Task brief:
Search each line below for "MTVHTILLTQKDQSPASRTYFDYETIASAMDNIAGLYEQKLQQENPRLGEIQYRAEDLFHFIDSHKEFVALVFDPSSSNYRPRDKEWIKQSLLRHFSNARSDPPQPRQQHQQQRSRGGGGYHRQSRRW", then return the lines where it appears.

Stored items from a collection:
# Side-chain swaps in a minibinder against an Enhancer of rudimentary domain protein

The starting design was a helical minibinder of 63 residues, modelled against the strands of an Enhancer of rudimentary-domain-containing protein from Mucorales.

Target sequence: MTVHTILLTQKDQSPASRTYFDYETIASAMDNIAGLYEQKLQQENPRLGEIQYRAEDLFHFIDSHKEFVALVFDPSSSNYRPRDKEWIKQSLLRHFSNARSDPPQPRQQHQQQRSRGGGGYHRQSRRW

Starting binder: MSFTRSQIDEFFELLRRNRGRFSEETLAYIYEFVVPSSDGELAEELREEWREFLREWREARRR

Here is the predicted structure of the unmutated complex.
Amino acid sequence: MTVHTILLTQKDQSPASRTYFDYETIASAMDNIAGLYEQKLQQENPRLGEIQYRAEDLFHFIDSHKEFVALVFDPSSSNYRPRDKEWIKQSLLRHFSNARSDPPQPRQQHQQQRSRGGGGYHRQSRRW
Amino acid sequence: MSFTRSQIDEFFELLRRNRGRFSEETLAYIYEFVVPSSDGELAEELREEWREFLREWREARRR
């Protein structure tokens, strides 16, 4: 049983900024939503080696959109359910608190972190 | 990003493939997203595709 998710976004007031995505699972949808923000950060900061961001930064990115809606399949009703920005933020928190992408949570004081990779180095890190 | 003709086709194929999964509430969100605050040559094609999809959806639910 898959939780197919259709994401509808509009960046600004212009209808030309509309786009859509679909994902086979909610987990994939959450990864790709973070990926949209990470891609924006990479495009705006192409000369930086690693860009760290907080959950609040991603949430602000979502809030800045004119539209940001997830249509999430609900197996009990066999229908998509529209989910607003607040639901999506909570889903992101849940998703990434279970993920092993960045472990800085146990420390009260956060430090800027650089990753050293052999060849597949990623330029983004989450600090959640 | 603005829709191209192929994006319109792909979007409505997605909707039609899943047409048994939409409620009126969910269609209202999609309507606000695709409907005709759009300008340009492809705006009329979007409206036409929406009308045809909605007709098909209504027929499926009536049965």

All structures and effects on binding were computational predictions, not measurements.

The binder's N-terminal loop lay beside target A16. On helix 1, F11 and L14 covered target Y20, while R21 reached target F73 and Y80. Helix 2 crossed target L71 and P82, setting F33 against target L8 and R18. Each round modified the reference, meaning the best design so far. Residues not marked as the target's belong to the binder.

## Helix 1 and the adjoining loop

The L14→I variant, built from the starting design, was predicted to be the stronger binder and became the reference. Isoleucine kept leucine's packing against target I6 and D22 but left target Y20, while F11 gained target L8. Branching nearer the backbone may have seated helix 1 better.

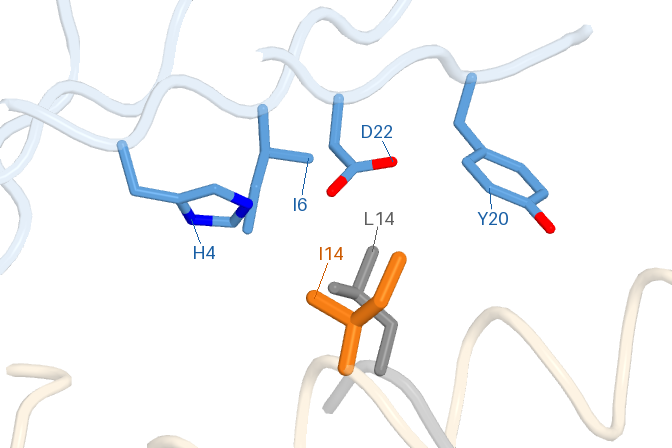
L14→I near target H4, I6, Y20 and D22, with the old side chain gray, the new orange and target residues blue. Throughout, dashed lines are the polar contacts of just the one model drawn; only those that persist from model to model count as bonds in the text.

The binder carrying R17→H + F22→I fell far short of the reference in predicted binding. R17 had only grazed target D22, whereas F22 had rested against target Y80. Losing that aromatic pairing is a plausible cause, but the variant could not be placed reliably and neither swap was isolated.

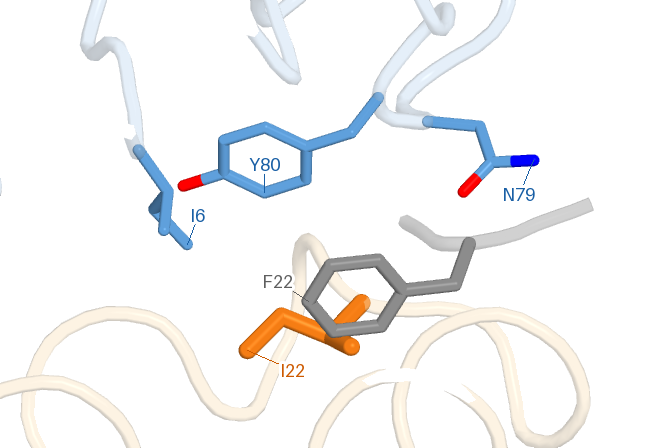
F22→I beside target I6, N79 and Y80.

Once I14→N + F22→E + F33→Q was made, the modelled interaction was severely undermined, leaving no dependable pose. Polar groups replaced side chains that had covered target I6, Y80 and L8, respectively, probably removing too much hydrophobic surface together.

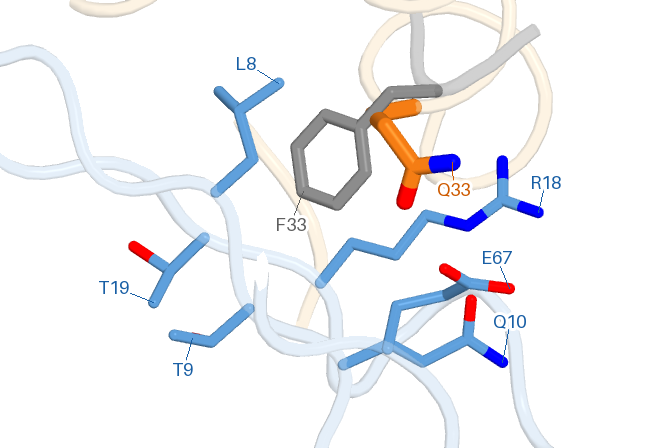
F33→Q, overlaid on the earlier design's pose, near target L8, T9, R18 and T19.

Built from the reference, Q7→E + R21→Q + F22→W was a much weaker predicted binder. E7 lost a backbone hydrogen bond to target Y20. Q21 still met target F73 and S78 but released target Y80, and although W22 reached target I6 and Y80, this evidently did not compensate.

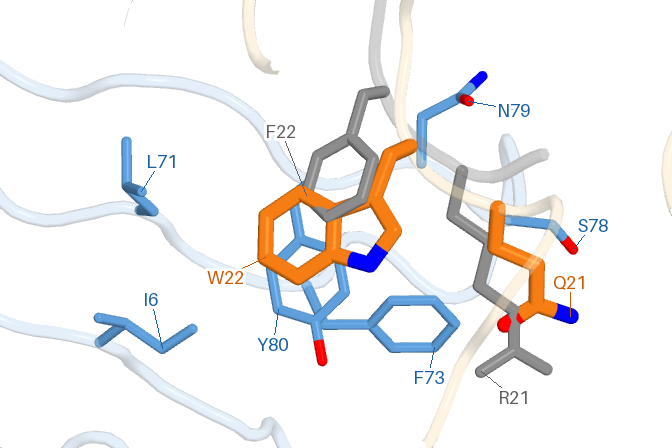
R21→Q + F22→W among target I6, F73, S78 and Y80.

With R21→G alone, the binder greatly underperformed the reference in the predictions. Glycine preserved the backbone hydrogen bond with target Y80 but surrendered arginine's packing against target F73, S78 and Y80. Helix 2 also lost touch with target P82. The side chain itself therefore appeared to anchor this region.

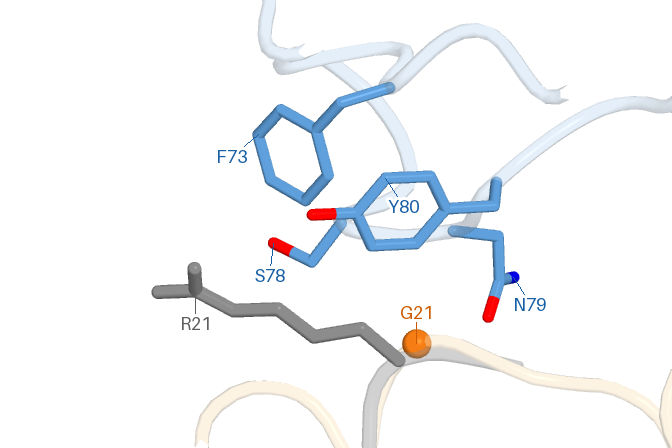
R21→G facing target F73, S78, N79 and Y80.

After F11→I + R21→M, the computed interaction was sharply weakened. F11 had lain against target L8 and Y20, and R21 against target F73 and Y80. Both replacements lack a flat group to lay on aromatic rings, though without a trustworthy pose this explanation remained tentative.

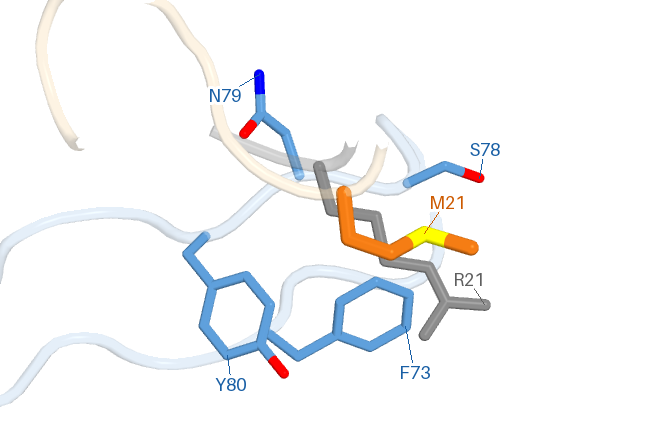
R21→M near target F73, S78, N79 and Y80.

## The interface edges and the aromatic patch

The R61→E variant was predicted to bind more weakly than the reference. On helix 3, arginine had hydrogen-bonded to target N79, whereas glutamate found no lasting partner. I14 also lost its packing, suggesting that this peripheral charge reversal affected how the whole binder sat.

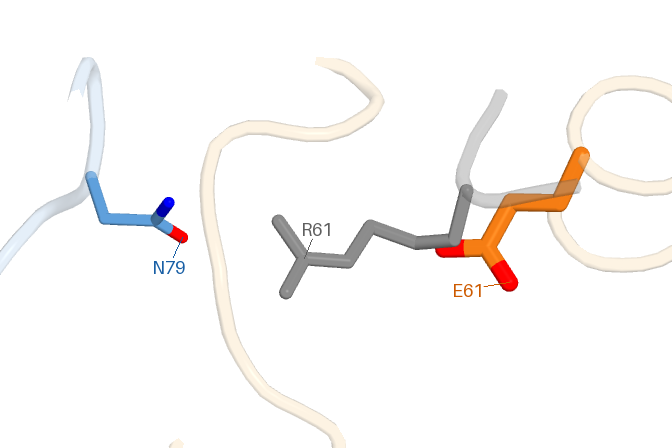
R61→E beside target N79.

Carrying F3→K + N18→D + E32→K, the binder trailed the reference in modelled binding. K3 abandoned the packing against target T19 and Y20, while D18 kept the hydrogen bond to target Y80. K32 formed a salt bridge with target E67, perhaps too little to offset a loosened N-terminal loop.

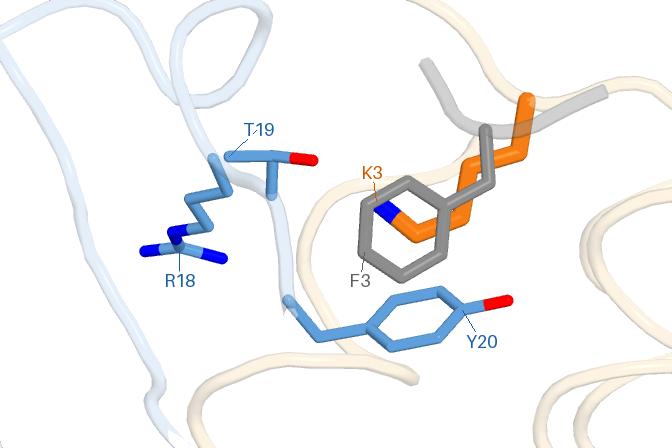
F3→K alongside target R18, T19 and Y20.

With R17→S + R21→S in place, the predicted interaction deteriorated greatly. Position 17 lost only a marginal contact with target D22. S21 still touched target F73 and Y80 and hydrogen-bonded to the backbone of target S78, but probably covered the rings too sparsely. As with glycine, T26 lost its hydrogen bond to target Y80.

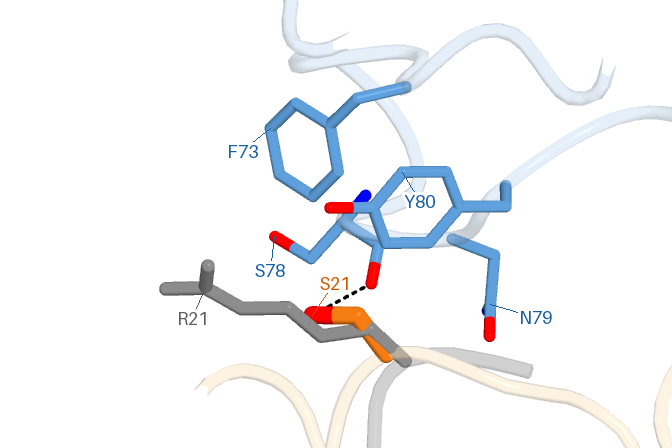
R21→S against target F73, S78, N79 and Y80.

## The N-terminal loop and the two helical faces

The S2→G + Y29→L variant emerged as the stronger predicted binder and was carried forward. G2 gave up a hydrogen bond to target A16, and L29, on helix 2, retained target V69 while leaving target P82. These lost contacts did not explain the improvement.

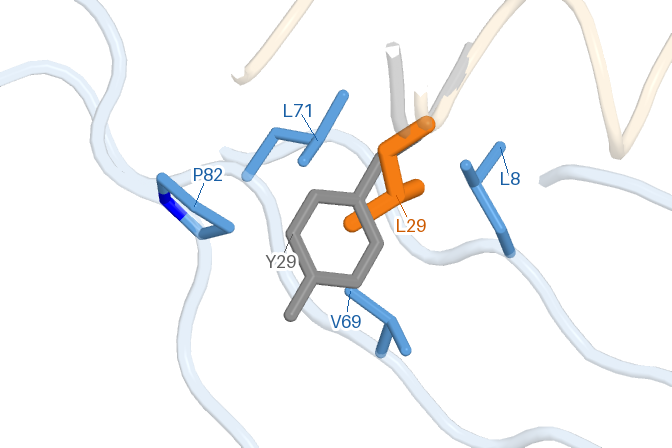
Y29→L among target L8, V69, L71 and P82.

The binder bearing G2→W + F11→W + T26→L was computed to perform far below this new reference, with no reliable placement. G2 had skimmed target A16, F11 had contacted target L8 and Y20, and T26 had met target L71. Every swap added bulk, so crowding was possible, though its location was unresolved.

Exercise response:
Target sequence: MTVHTILLTQKDQSPASRTYFDYETIASAMDNIAGLYEQKLQQENPRLGEIQYRAEDLFHFIDSHKEFVALVFDPSSSNYRPRDKEWIKQSLLRHFSNARSDPPQPRQQHQQQRSRGGGGYHRQSRRW
Amino acid sequence: MTVHTILLTQKDQSPASRTYFDYETIASAMDNIAGLYEQKLQQENPRLGEIQYRAEDLFHFIDSHKEFVALVFDPSSSNYRPRDKEWIKQSLLRHFSNARSDPPQPRQQHQQQRSRGGGGYHRQSRRW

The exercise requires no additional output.